=== RAW DATA ===
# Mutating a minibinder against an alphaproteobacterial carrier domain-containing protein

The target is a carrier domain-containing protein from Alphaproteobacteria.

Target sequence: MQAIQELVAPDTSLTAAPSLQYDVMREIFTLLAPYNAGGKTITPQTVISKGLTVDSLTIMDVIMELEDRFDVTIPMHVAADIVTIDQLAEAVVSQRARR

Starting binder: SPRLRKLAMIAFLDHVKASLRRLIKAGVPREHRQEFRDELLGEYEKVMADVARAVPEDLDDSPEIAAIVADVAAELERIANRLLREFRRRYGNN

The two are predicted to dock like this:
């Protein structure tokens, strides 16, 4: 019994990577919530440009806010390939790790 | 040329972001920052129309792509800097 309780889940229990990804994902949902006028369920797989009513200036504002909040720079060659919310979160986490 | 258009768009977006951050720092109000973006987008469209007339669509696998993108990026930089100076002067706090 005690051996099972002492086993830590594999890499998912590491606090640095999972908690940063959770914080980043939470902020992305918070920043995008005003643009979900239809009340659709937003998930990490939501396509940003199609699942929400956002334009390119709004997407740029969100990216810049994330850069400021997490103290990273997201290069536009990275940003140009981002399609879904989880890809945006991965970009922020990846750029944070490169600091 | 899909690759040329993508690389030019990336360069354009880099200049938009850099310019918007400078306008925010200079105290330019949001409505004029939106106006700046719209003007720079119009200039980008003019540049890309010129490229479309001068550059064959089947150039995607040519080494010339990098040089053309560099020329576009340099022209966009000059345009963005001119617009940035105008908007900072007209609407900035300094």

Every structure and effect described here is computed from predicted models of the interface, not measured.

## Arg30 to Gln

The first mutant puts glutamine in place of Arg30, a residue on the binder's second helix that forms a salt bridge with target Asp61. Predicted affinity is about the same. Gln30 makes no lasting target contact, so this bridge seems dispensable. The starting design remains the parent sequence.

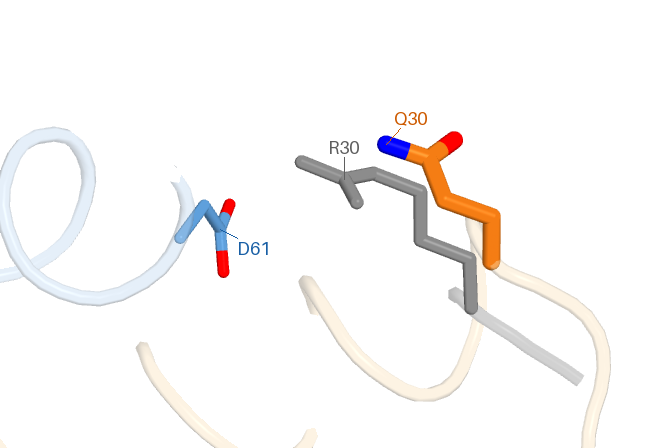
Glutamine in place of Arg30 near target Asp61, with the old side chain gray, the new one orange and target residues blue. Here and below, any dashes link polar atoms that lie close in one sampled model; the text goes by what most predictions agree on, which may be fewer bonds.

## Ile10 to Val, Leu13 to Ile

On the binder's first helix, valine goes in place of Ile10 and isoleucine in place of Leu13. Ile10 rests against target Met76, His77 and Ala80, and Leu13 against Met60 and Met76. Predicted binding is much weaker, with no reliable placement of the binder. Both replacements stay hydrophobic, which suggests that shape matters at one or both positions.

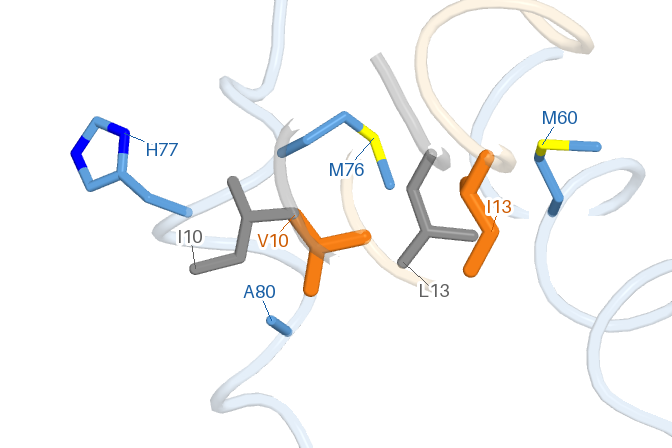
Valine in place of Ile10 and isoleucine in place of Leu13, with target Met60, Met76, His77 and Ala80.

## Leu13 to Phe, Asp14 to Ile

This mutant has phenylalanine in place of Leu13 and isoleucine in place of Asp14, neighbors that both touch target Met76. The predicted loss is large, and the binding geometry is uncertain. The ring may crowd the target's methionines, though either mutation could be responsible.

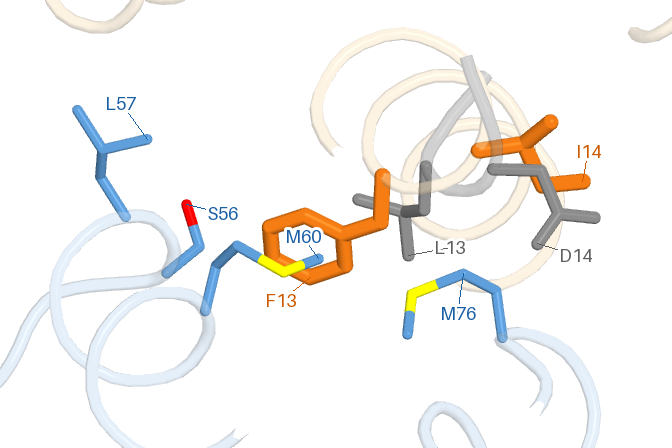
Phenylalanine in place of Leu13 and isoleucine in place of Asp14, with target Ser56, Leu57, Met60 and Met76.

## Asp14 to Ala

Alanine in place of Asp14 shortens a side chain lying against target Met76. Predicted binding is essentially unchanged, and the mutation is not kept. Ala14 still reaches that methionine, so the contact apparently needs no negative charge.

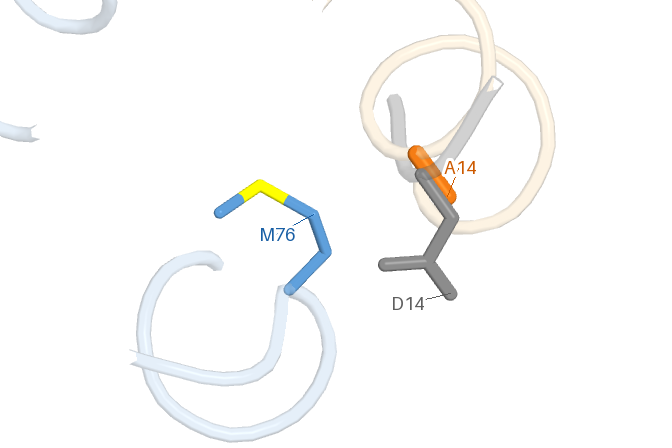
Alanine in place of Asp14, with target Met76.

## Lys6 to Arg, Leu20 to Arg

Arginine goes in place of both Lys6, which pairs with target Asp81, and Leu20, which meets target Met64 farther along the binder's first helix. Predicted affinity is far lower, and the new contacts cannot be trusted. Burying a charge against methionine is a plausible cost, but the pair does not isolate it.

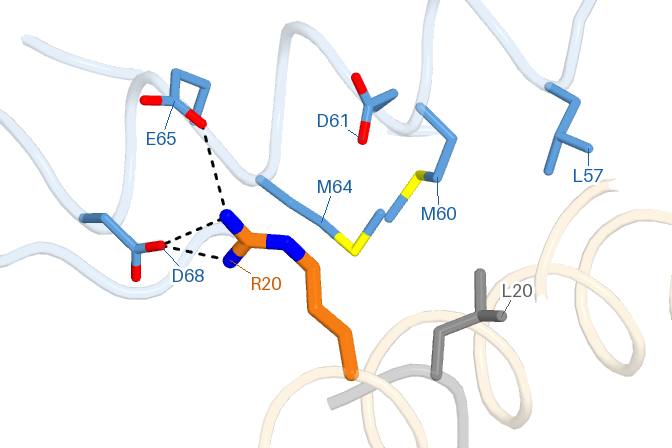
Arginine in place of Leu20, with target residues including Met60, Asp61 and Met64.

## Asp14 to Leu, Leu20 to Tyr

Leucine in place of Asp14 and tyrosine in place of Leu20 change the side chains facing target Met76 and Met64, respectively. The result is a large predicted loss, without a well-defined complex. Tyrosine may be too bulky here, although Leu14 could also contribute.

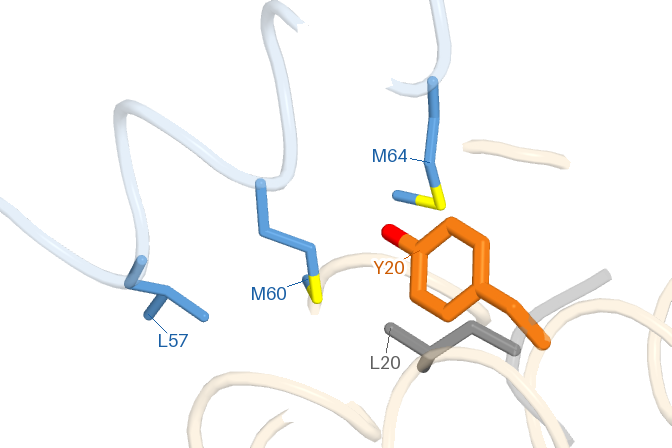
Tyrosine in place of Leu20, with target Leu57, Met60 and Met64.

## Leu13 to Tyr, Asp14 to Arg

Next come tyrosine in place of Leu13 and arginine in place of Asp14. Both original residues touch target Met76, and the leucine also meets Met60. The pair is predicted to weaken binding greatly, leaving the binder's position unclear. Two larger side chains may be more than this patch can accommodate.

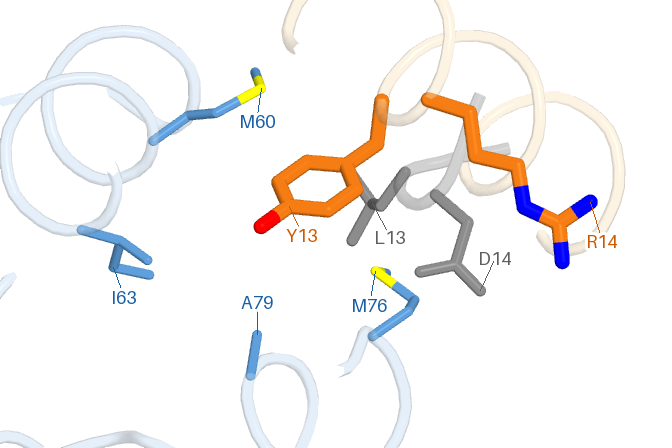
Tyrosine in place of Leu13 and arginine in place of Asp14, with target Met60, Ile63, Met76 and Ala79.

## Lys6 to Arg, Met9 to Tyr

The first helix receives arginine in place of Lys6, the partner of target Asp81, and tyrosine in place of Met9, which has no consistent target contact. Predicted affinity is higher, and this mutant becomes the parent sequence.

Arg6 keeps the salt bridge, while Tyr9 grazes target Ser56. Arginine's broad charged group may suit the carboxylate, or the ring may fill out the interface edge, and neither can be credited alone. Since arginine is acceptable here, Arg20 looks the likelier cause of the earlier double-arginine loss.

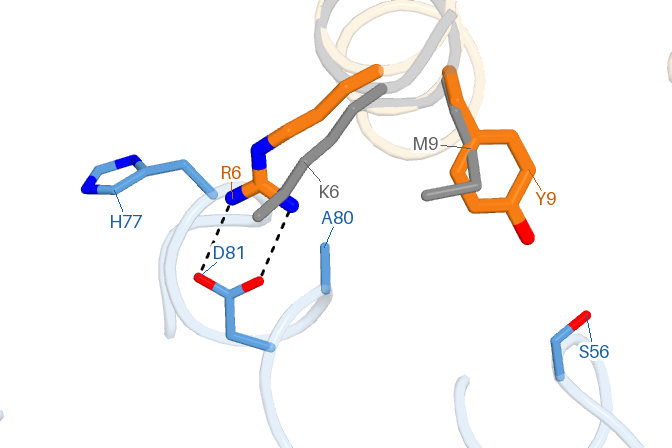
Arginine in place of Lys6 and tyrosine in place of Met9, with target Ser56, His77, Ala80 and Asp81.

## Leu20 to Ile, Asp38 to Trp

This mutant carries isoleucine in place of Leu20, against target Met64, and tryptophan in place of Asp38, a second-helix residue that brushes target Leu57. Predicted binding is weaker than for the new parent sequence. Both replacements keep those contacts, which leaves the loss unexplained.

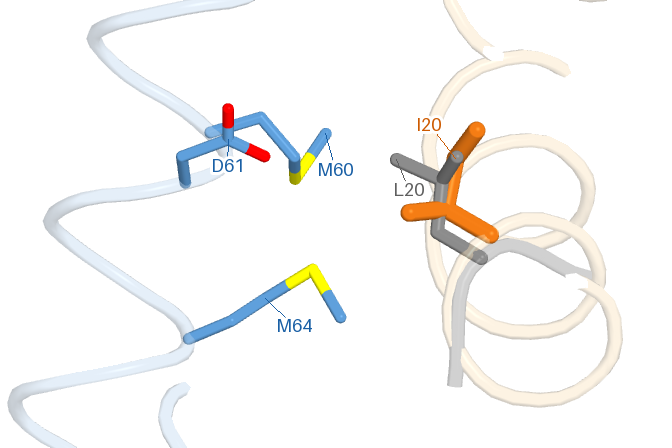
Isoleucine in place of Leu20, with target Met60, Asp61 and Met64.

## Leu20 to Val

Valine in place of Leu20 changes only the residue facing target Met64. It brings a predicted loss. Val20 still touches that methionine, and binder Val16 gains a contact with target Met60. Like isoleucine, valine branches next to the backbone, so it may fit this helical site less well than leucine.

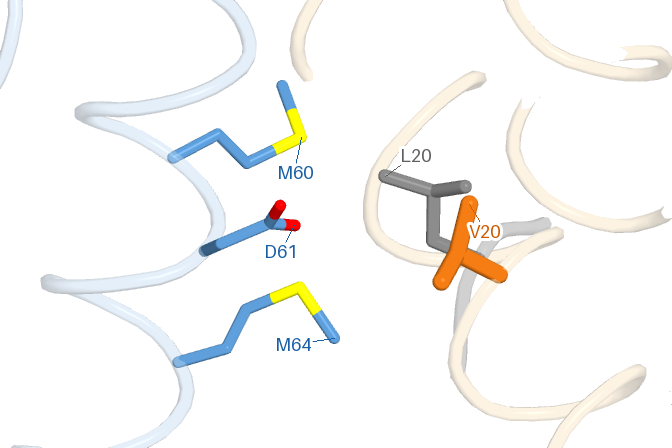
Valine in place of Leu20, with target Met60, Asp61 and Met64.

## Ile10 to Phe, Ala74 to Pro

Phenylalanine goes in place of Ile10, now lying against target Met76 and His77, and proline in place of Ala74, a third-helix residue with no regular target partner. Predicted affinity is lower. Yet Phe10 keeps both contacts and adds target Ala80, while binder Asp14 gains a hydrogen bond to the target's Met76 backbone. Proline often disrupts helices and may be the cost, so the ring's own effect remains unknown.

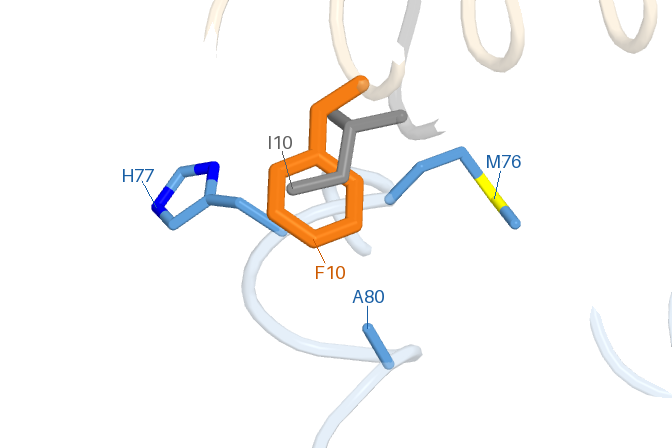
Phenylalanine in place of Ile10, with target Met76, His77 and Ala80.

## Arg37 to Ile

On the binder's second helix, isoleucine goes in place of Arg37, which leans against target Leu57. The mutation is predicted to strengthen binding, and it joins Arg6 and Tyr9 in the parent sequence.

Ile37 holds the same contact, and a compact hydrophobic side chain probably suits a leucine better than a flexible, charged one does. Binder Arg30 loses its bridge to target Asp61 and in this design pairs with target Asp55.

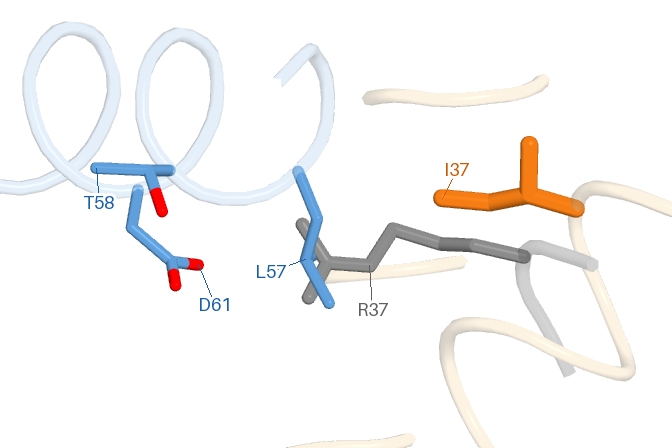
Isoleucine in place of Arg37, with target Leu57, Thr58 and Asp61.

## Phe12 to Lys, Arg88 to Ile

=== WORK TO COMPLETE ===
Write the entries out again word for word. Omit all pictures from them.

=== REPLY ===
# Mutating a minibinder against an alphaproteobacterial carrier domain-containing protein

The target is a carrier domain-containing protein from Alphaproteobacteria.

Target sequence: MQAIQELVAPDTSLTAAPSLQYDVMREIFTLLAPYNAGGKTITPQTVISKGLTVDSLTIMDVIMELEDRFDVTIPMHVAADIVTIDQLAEAVVSQRARR

Starting binder: SPRLRKLAMIAFLDHVKASLRRLIKAGVPREHRQEFRDELLGEYEKVMADVARAVPEDLDDSPEIAAIVADVAAELERIANRLLREFRRRYGNN

The two are predicted to dock like this:
């Protein structure tokens, strides 16, 4: 019994990577919530440009806010390939790790 | 040329972001920052129309792509800097 309780889940229990990804994902949902006028369920797989009513200036504002909040720079060659919310979160986490 | 258009768009977006951050720092109000973006987008469209007339669509696998993108990026930089100076002067706090 005690051996099972002492086993830590594999890499998912590491606090640095999972908690940063959770914080980043939470902020992305918070920043995008005003643009979900239809009340659709937003998930990490939501396509940003199609699942929400956002334009390119709004997407740029969100990216810049994330850069400021997490103290990273997201290069536009990275940003140009981002399609879904989880890809945006991965970009922020990846750029944070490169600091 | 899909690759040329993508690389030019990336360069354009880099200049938009850099310019918007400078306008925010200079105290330019949001409505004029939106106006700046719209003007720079119009200039980008003019540049890309010129490229479309001068550059064959089947150039995607040519080494010339990098040089053309560099020329576009340099022209966009000059345009963005001119617009940035105008908007900072007209609407900035300094």

Every structure and effect described here is computed from predicted models of the interface, not measured.

## Arg30 to Gln

The first mutant puts glutamine in place of Arg30, a residue on the binder's second helix that forms a salt bridge with target Asp61. Predicted affinity is about the same. Gln30 makes no lasting target contact, so this bridge seems dispensable. The starting design remains the parent sequence.

Glutamine in place of Arg30 near target Asp61, with the old side chain gray, the new one orange and target residues blue. Here and below, any dashes link polar atoms that lie close in one sampled model; the text goes by what most predictions agree on, which may be fewer bonds.

## Ile10 to Val, Leu13 to Ile

On the binder's first helix, valine goes in place of Ile10 and isoleucine in place of Leu13. Ile10 rests against target Met76, His77 and Ala80, and Leu13 against Met60 and Met76. Predicted binding is much weaker, with no reliable placement of the binder. Both replacements stay hydrophobic, which suggests that shape matters at one or both positions.

Valine in place of Ile10 and isoleucine in place of Leu13, with target Met60, Met76, His77 and Ala80.

## Leu13 to Phe, Asp14 to Ile

This mutant has phenylalanine in place of Leu13 and isoleucine in place of Asp14, neighbors that both touch target Met76. The predicted loss is large, and the binding geometry is uncertain. The ring may crowd the target's methionines, though either mutation could be responsible.

Phenylalanine in place of Leu13 and isoleucine in place of Asp14, with target Ser56, Leu57, Met60 and Met76.

## Asp14 to Ala

Alanine in place of Asp14 shortens a side chain lying against target Met76. Predicted binding is essentially unchanged, and the mutation is not kept. Ala14 still reaches that methionine, so the contact apparently needs no negative charge.

Alanine in place of Asp14, with target Met76.

## Lys6 to Arg, Leu20 to Arg

Arginine goes in place of both Lys6, which pairs with target Asp81, and Leu20, which meets target Met64 farther along the binder's first helix. Predicted affinity is far lower, and the new contacts cannot be trusted. Burying a charge against methionine is a plausible cost, but the pair does not isolate it.

Arginine in place of Leu20, with target residues including Met60, Asp61 and Met64.

## Asp14 to Leu, Leu20 to Tyr

Leucine in place of Asp14 and tyrosine in place of Leu20 change the side chains facing target Met76 and Met64, respectively. The result is a large predicted loss, without a well-defined complex. Tyrosine may be too bulky here, although Leu14 could also contribute.

Tyrosine in place of Leu20, with target Leu57, Met60 and Met64.

## Leu13 to Tyr, Asp14 to Arg

Next come tyrosine in place of Leu13 and arginine in place of Asp14. Both original residues touch target Met76, and the leucine also meets Met60. The pair is predicted to weaken binding greatly, leaving the binder's position unclear. Two larger side chains may be more than this patch can accommodate.

Tyrosine in place of Leu13 and arginine in place of Asp14, with target Met60, Ile63, Met76 and Ala79.

## Lys6 to Arg, Met9 to Tyr

The first helix receives arginine in place of Lys6, the partner of target Asp81, and tyrosine in place of Met9, which has no consistent target contact. Predicted affinity is higher, and this mutant becomes the parent sequence.

Arg6 keeps the salt bridge, while Tyr9 grazes target Ser56. Arginine's broad charged group may suit the carboxylate, or the ring may fill out the interface edge, and neither can be credited alone. Since arginine is acceptable here, Arg20 looks the likelier cause of the earlier double-arginine loss.

Arginine in place of Lys6 and tyrosine in place of Met9, with target Ser56, His77, Ala80 and Asp81.

## Leu20 to Ile, Asp38 to Trp

This mutant carries isoleucine in place of Leu20, against target Met64, and tryptophan in place of Asp38, a second-helix residue that brushes target Leu57. Predicted binding is weaker than for the new parent sequence. Both replacements keep those contacts, which leaves the loss unexplained.

Isoleucine in place of Leu20, with target Met60, Asp61 and Met64.

## Leu20 to Val

Valine in place of Leu20 changes only the residue facing target Met64. It brings a predicted loss. Val20 still touches that methionine, and binder Val16 gains a contact with target Met60. Like isoleucine, valine branches next to the backbone, so it may fit this helical site less well than leucine.

Valine in place of Leu20, with target Met60, Asp61 and Met64.

## Ile10 to Phe, Ala74 to Pro

Phenylalanine goes in place of Ile10, now lying against target Met76 and His77, and proline in place of Ala74, a third-helix residue with no regular target partner. Predicted affinity is lower. Yet Phe10 keeps both contacts and adds target Ala80, while binder Asp14 gains a hydrogen bond to the target's Met76 backbone. Proline often disrupts helices and may be the cost, so the ring's own effect remains unknown.

Phenylalanine in place of Ile10, with target Met76, His77 and Ala80.

## Arg37 to Ile

On the binder's second helix, isoleucine goes in place of Arg37, which leans against target Leu57. The mutation is predicted to strengthen binding, and it joins Arg6 and Tyr9 in the parent sequence.

Ile37 holds the same contact, and a compact hydrophobic side chain probably suits a leucine better than a flexible, charged one does. Binder Arg30 loses its bridge to target Asp61 and in this design pairs with target Asp55.

Isoleucine in place of Arg37, with target Leu57, Thr58 and Asp61.

## Phe12 to Lys, Arg88 to Ile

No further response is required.